Each line below that contains "grazes" should be counted; give the total alone.

Stored dataset items
-- Opening Marker --
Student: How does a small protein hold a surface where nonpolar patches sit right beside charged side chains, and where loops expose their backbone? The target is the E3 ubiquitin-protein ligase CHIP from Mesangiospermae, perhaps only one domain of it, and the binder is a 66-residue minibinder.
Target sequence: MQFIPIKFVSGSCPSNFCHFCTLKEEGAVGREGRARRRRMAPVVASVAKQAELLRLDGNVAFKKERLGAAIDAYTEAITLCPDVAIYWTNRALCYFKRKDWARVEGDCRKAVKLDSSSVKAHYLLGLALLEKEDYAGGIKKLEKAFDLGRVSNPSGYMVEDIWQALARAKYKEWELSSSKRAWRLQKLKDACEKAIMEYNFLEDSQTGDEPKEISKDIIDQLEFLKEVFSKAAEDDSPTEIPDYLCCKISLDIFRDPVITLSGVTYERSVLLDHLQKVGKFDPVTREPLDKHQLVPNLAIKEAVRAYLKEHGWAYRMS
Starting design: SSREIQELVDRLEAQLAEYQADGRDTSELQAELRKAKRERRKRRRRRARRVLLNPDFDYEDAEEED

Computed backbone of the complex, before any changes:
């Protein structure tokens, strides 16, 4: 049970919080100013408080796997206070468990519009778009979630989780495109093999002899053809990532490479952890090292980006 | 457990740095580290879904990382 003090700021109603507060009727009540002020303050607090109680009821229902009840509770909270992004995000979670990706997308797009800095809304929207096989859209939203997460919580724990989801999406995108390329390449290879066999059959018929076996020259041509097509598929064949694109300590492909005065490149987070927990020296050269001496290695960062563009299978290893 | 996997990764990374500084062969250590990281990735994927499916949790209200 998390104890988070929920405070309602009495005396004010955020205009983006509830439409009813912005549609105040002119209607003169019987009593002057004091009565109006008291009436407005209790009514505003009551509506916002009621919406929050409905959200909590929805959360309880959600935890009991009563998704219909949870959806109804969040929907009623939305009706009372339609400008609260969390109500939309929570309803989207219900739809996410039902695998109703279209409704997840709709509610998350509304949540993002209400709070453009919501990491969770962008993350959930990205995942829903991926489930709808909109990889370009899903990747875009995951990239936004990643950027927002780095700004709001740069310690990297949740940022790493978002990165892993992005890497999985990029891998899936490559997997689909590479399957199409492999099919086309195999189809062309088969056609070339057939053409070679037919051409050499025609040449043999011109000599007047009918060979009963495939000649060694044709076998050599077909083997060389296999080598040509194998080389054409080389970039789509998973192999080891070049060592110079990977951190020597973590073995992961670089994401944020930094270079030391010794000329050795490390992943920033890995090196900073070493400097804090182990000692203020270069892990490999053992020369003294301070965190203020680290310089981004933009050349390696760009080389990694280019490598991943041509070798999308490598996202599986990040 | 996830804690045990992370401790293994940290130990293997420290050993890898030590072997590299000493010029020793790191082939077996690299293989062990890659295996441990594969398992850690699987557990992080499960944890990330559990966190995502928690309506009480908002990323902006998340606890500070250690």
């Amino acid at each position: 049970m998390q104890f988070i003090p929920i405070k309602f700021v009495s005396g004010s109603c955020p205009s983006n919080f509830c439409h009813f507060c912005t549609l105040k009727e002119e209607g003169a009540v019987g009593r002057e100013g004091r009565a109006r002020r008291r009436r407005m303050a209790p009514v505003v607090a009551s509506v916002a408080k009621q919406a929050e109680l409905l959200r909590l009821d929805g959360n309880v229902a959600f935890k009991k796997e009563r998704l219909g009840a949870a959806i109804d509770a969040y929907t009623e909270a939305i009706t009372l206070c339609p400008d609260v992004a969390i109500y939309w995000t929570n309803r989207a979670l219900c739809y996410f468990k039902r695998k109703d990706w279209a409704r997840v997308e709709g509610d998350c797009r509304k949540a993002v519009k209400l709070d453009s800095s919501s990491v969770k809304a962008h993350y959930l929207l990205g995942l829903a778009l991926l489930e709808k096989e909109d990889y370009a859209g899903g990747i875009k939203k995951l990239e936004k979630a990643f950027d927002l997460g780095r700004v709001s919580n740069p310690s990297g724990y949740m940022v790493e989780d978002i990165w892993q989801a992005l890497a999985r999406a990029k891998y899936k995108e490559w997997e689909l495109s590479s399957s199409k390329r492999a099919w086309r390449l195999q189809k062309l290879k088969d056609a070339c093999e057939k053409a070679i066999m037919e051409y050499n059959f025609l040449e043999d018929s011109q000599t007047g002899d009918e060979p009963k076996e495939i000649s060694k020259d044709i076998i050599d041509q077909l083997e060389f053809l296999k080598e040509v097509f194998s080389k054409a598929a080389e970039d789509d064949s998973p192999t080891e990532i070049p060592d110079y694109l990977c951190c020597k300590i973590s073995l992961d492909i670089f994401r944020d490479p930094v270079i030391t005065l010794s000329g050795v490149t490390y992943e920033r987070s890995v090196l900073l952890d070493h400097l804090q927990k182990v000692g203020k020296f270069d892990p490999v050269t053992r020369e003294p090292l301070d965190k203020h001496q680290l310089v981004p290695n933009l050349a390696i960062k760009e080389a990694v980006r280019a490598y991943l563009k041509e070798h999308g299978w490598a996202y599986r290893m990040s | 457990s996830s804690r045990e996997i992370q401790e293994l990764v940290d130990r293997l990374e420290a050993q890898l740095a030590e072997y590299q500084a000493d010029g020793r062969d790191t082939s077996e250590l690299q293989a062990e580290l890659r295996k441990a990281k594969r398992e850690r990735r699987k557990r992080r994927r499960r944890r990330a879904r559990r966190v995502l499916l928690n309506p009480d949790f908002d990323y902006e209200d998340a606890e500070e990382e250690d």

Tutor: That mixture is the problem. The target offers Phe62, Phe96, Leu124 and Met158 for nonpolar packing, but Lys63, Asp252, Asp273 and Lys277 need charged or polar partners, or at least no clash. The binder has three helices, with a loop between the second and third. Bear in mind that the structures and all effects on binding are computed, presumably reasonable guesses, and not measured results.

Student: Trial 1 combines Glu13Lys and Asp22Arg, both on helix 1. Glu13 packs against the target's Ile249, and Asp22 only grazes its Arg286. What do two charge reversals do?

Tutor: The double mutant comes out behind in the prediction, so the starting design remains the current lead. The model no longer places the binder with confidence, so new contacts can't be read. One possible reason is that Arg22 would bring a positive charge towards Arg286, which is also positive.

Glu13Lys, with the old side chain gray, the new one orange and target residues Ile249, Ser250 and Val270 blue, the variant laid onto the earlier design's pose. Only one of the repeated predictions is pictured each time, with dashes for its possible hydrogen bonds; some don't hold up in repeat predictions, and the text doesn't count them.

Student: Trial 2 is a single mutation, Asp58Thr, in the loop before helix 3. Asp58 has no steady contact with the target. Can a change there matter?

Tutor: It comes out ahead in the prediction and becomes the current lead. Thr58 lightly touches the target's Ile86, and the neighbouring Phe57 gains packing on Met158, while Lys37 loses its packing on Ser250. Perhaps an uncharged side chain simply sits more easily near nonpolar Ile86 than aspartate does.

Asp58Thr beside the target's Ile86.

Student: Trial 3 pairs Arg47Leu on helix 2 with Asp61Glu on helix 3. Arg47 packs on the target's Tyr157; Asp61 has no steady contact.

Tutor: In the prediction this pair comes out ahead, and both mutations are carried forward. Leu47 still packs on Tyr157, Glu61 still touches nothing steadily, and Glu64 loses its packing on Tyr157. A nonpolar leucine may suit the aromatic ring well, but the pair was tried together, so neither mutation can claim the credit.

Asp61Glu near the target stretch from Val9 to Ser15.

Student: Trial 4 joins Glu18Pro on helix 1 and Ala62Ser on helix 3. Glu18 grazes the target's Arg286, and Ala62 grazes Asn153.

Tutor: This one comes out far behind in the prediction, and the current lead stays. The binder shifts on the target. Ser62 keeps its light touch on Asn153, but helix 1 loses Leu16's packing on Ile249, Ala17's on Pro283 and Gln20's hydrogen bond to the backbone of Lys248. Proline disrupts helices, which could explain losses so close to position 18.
-- Closing Marker --
### Answer space
2